Auch für Dänemark ist die Westküstenleitung von großer Bedeutung. Der dänische Übertragungsnetzbetreiber Energinet will sie auf seiner Seite bis Ende 2024 zu einer zusätzlichen leistungsfähigen Verbindung mit dem deutschen Stromnetz ausbauen. Dieses Vorhaben wird von der EU als "Project of Common Interest" (PCI) unterstützt. Trotz der sicher weiter zunehmenden Windstrom-Einspeisung könnten dadurch die Engpässe bei Stromexporten von Dänemark nach Deutschland verschwinden, die von der EU-Kommission bereits vor fünf Jahren beanstandet wurden (180302, 181207).
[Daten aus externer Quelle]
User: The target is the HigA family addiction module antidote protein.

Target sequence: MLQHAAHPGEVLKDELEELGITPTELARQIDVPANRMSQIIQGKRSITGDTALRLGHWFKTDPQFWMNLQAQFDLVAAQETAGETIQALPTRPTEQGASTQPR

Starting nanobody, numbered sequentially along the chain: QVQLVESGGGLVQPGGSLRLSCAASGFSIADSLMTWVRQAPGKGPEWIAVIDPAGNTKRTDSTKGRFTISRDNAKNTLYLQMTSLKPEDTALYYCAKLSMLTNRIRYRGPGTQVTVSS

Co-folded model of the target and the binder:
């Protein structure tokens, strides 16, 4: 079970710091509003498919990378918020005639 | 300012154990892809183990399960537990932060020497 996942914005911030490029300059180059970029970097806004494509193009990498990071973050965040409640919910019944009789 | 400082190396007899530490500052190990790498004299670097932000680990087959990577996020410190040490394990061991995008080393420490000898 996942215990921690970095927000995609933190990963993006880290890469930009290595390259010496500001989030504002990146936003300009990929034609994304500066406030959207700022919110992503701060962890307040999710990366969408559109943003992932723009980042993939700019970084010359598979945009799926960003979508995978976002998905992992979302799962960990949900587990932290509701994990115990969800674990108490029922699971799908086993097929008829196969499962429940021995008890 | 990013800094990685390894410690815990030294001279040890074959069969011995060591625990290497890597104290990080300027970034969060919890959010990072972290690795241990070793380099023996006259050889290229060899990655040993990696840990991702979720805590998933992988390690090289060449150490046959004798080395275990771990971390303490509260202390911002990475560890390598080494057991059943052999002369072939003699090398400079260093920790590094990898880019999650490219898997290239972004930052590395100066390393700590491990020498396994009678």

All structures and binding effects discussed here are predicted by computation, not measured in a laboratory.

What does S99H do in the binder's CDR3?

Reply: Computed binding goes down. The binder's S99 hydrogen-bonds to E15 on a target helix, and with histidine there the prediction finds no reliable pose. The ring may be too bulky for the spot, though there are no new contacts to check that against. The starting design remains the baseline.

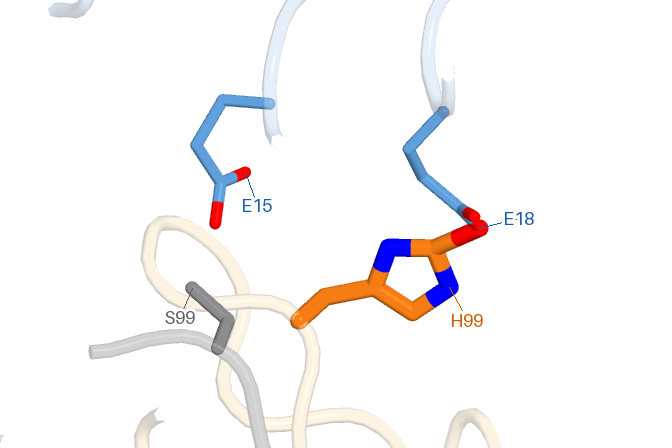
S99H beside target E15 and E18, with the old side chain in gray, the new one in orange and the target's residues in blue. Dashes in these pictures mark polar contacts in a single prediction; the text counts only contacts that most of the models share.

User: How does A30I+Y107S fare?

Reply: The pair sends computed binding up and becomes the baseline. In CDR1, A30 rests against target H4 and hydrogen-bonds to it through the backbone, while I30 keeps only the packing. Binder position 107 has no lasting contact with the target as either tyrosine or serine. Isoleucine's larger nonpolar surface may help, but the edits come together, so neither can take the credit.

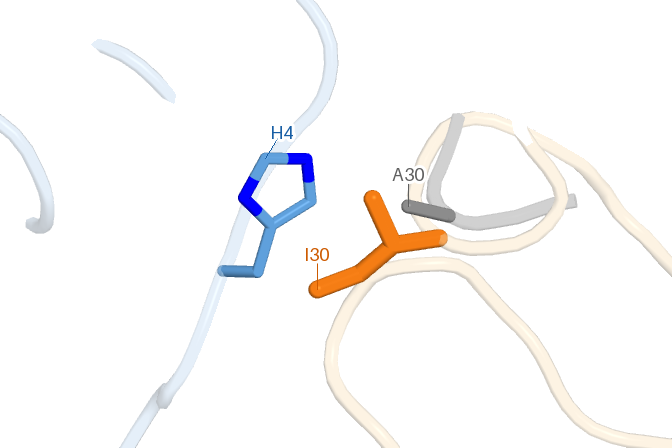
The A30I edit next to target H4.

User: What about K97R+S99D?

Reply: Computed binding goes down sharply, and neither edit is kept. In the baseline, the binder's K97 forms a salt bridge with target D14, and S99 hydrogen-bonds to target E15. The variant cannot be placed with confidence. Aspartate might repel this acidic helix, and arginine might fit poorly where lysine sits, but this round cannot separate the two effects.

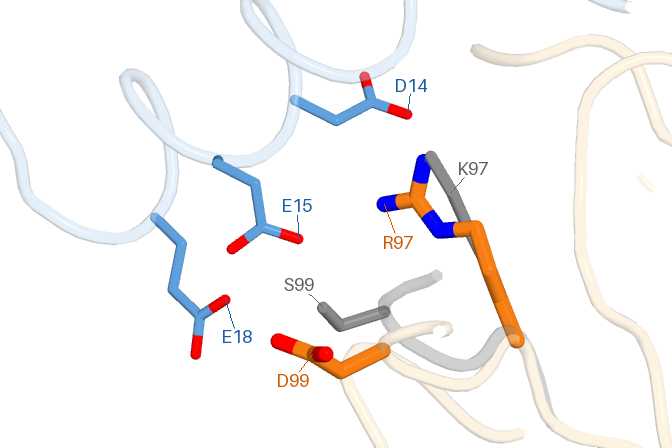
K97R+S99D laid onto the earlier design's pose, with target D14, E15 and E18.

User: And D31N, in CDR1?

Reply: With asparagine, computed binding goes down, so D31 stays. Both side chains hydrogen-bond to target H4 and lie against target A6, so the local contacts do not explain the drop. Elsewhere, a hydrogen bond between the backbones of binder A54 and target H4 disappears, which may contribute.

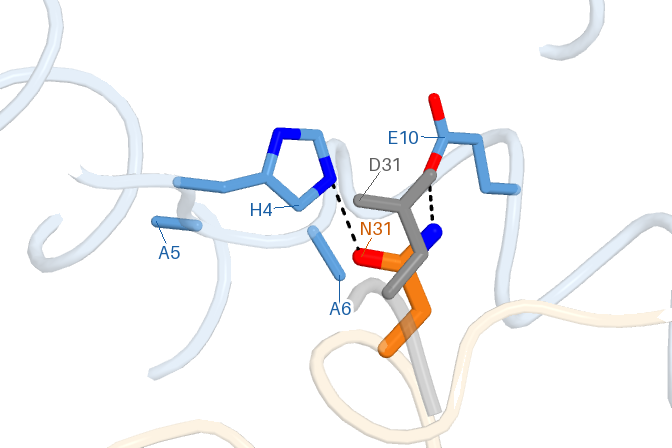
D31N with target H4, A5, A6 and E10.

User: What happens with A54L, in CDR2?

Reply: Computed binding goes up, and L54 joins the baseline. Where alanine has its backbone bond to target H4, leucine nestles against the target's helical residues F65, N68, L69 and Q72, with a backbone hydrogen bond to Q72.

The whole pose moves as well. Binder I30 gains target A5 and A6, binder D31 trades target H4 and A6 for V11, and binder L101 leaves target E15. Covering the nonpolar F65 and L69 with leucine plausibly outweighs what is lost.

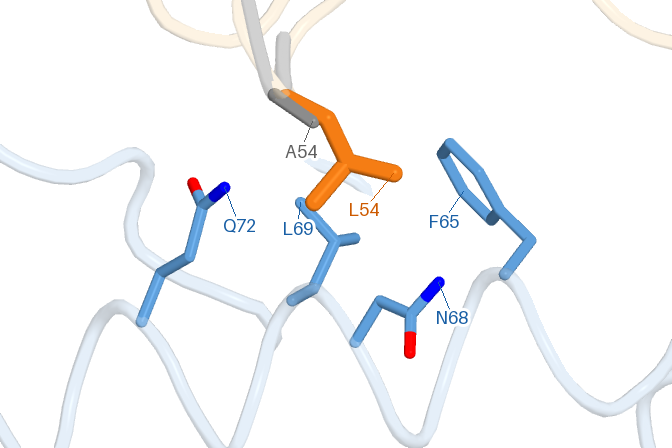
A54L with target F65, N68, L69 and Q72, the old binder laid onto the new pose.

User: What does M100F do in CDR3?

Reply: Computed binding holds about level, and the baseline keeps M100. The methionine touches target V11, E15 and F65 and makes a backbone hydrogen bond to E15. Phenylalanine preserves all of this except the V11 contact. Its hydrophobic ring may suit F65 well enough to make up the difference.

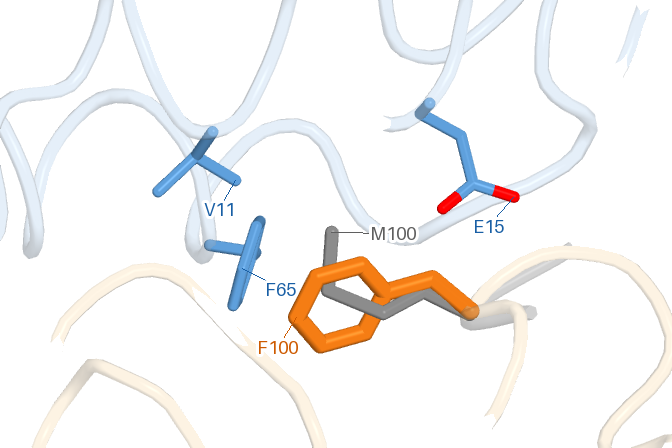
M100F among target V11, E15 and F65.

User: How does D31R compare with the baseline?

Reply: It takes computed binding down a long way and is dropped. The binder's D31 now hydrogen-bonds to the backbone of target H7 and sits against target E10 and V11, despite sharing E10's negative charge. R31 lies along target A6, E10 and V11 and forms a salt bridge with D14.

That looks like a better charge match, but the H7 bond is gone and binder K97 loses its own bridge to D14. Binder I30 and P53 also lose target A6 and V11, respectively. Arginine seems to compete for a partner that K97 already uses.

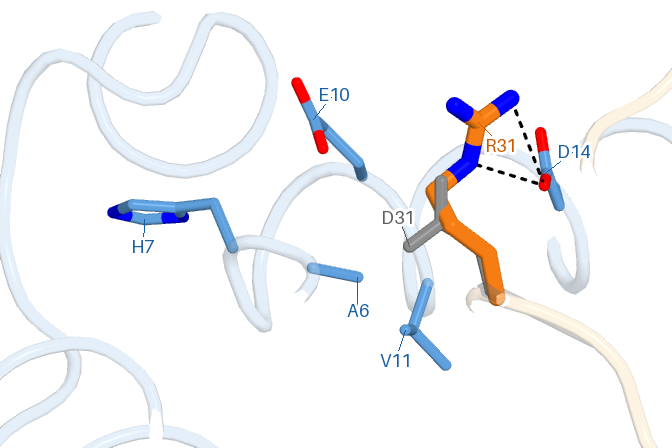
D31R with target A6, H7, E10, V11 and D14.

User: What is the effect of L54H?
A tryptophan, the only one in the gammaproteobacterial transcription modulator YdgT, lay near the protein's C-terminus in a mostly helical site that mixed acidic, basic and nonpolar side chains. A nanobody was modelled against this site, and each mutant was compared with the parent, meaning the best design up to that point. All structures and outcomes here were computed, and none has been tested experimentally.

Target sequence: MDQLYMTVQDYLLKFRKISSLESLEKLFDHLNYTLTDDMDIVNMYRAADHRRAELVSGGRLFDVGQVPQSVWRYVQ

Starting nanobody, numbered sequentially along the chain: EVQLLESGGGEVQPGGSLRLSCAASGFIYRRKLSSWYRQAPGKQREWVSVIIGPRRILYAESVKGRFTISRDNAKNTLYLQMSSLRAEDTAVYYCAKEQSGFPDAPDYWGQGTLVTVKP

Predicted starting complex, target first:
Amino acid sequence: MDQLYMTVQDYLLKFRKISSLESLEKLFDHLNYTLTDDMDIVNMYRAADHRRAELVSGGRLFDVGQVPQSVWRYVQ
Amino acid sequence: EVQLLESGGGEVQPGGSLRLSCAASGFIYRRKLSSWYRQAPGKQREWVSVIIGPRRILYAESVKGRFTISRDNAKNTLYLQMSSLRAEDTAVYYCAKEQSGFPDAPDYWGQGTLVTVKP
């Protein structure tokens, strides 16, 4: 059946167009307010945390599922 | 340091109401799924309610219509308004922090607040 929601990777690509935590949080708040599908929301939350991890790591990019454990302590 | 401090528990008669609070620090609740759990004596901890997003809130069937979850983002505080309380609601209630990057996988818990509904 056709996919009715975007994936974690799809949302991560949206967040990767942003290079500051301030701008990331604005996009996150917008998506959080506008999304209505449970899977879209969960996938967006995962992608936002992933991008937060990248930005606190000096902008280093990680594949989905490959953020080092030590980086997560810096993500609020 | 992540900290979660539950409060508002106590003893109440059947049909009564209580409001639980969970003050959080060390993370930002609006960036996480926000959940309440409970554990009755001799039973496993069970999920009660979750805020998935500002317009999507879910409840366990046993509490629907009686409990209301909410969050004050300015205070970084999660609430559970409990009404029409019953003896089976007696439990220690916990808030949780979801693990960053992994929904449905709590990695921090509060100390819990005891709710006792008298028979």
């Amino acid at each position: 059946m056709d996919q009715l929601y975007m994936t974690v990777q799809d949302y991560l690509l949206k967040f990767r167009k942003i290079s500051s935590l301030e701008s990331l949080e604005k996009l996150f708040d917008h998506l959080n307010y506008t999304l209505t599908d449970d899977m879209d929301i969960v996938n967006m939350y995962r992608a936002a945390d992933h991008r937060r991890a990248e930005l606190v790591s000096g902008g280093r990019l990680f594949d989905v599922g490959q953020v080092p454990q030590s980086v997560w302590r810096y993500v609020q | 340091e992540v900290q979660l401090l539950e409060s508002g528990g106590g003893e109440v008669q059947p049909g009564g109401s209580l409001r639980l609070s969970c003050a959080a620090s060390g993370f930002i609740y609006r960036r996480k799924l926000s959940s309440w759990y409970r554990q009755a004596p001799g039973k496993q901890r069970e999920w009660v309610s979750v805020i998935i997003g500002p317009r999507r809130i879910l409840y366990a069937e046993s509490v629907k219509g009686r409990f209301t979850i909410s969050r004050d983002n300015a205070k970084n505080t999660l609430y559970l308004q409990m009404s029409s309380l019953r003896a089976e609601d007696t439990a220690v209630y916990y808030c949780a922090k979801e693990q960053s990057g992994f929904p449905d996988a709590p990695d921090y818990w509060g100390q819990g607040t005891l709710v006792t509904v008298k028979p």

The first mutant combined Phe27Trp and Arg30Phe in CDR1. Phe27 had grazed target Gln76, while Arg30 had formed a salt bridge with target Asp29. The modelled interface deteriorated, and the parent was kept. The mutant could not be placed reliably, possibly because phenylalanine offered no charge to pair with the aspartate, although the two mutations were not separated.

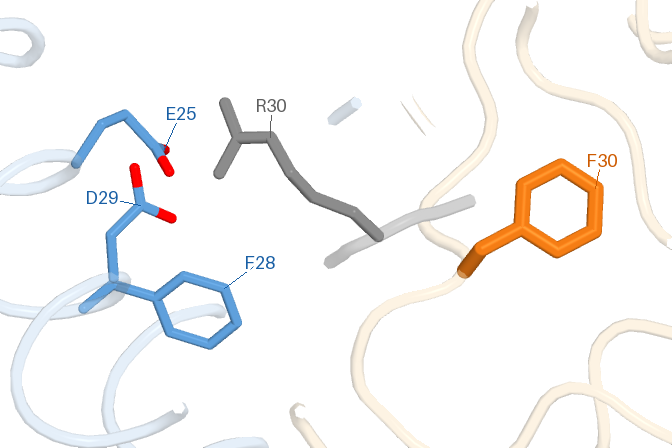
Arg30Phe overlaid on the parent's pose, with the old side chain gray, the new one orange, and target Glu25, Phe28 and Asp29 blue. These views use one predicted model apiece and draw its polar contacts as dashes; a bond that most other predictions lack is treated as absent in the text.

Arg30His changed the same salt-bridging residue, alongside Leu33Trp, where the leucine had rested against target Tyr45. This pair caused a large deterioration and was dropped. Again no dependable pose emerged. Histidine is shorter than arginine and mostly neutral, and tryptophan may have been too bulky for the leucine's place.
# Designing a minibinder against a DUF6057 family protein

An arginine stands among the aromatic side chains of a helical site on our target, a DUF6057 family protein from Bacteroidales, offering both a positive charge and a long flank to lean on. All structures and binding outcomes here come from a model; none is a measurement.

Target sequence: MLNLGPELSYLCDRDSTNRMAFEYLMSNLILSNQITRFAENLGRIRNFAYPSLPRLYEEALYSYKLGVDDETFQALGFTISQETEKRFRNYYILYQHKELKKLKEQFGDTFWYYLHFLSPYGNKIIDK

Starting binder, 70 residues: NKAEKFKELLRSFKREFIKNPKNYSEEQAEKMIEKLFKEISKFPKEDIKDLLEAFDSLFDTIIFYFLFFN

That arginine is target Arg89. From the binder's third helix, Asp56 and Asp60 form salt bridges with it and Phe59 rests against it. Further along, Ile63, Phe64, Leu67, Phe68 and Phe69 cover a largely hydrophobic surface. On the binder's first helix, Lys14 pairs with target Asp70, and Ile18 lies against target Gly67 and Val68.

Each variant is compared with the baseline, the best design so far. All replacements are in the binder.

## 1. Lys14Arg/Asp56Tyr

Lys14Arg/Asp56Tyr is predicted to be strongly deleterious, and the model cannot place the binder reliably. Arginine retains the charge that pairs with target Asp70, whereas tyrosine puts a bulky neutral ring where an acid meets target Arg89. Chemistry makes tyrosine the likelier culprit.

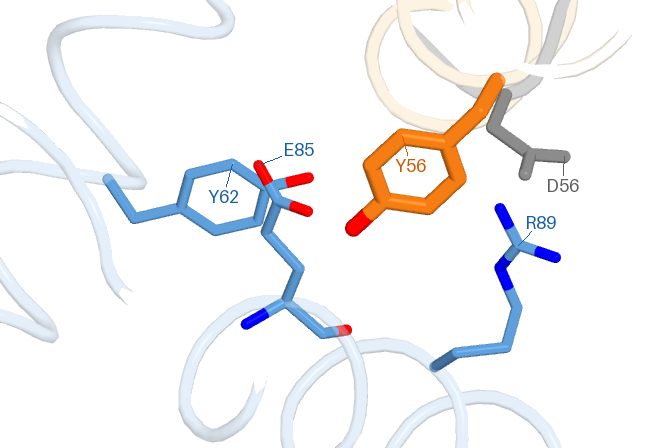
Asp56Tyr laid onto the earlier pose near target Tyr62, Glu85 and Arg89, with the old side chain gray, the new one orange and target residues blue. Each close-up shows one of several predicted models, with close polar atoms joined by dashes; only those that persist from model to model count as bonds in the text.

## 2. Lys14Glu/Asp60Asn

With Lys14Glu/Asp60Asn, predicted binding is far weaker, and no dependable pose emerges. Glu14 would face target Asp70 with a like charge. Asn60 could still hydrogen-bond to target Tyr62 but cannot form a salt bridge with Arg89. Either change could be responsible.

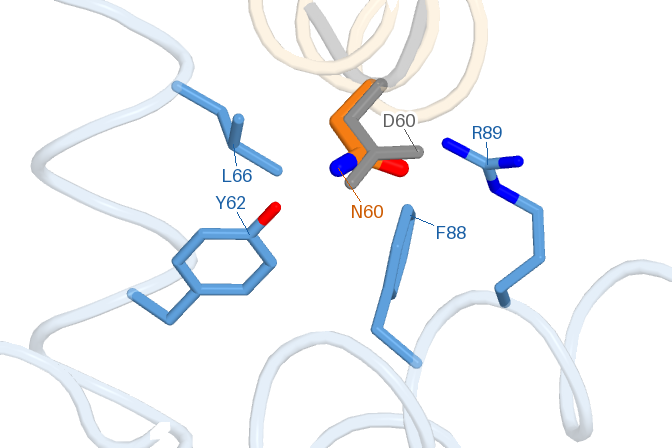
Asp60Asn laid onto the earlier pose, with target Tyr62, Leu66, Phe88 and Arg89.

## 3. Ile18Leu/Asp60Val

In der umgekehrten Richtung könnte diese Fortsetzung der Westküstenleitung von Klixbüll/Süd bis zum Umspannwerk Endrup bei Esbjerg für Dänemark nützlich sein, um durch Importe aus Deutschland einen plötzlich auftretenden Strommangel zu beheben. Der staatliche Netzbetreiber Energinet befürchtet einen solchen Notfall vor allem durch die bevorstehende Fertigstellung des neuen HGÜ-Seekabels "Viking Link", das Dänemark mit 1,4 Gigawatt Strom aus Großbritannien versorgen soll. Wenn dieses 765 Kilometer lange Gleichstrom-Kabel aus irgendeinem Grunde ausfallen sollte, könnte die Deckung des Defizits ohne leistungsfähige Drehstrom-Verbindungen mit Deutschland problematisch werden.
Man muss dazu wissen, dass das Nachbarland stromtechnisch zweigeteilt ist: Der größere Teil mit der Halbinsel Jütland und der Insel Fünen gehört zum kontinentaleuropäischen Verbundsystem. Er bildet in diesem System aber eine Art Sackgasse, aus der nur kleinere Schlupflöcher hinausführen: Das sind drei HGÜ-Seekabel zum skandinavischen Verbundsystem, zu dem auch der kleinere östliche Landesteil mit der Hauptstadt Kopenhagen gehört.
Das westliche Dänemark ist also technisch nicht Teil des skandinavischen Systems, sondern über die nach Deutschland führenden Leitungen mit dem kontinentaleuropäischen Drehstrom-Netz synchronisiert. Diese Randlage hat immerhin den Vorteil, dass beim Stromhandel keine vagabundierenden Ströme auftreten können, die ihren Weg über andere Länder nehmen, wodurch sich teilweise krasse Differenzen zwischen grenzüberschreitenden physikalischen Stromflüssen und dem kommerziell vereinbarten Stromaustausch ergeben (siehe Hintergrund, Juli 2023). Die in der Grafik oben angegebenen Zahlen für den physikalischen Stromaustausch sind deshalb zugleich repräsentativ für den Stromhandel zwischen Deutschland und Dänemark.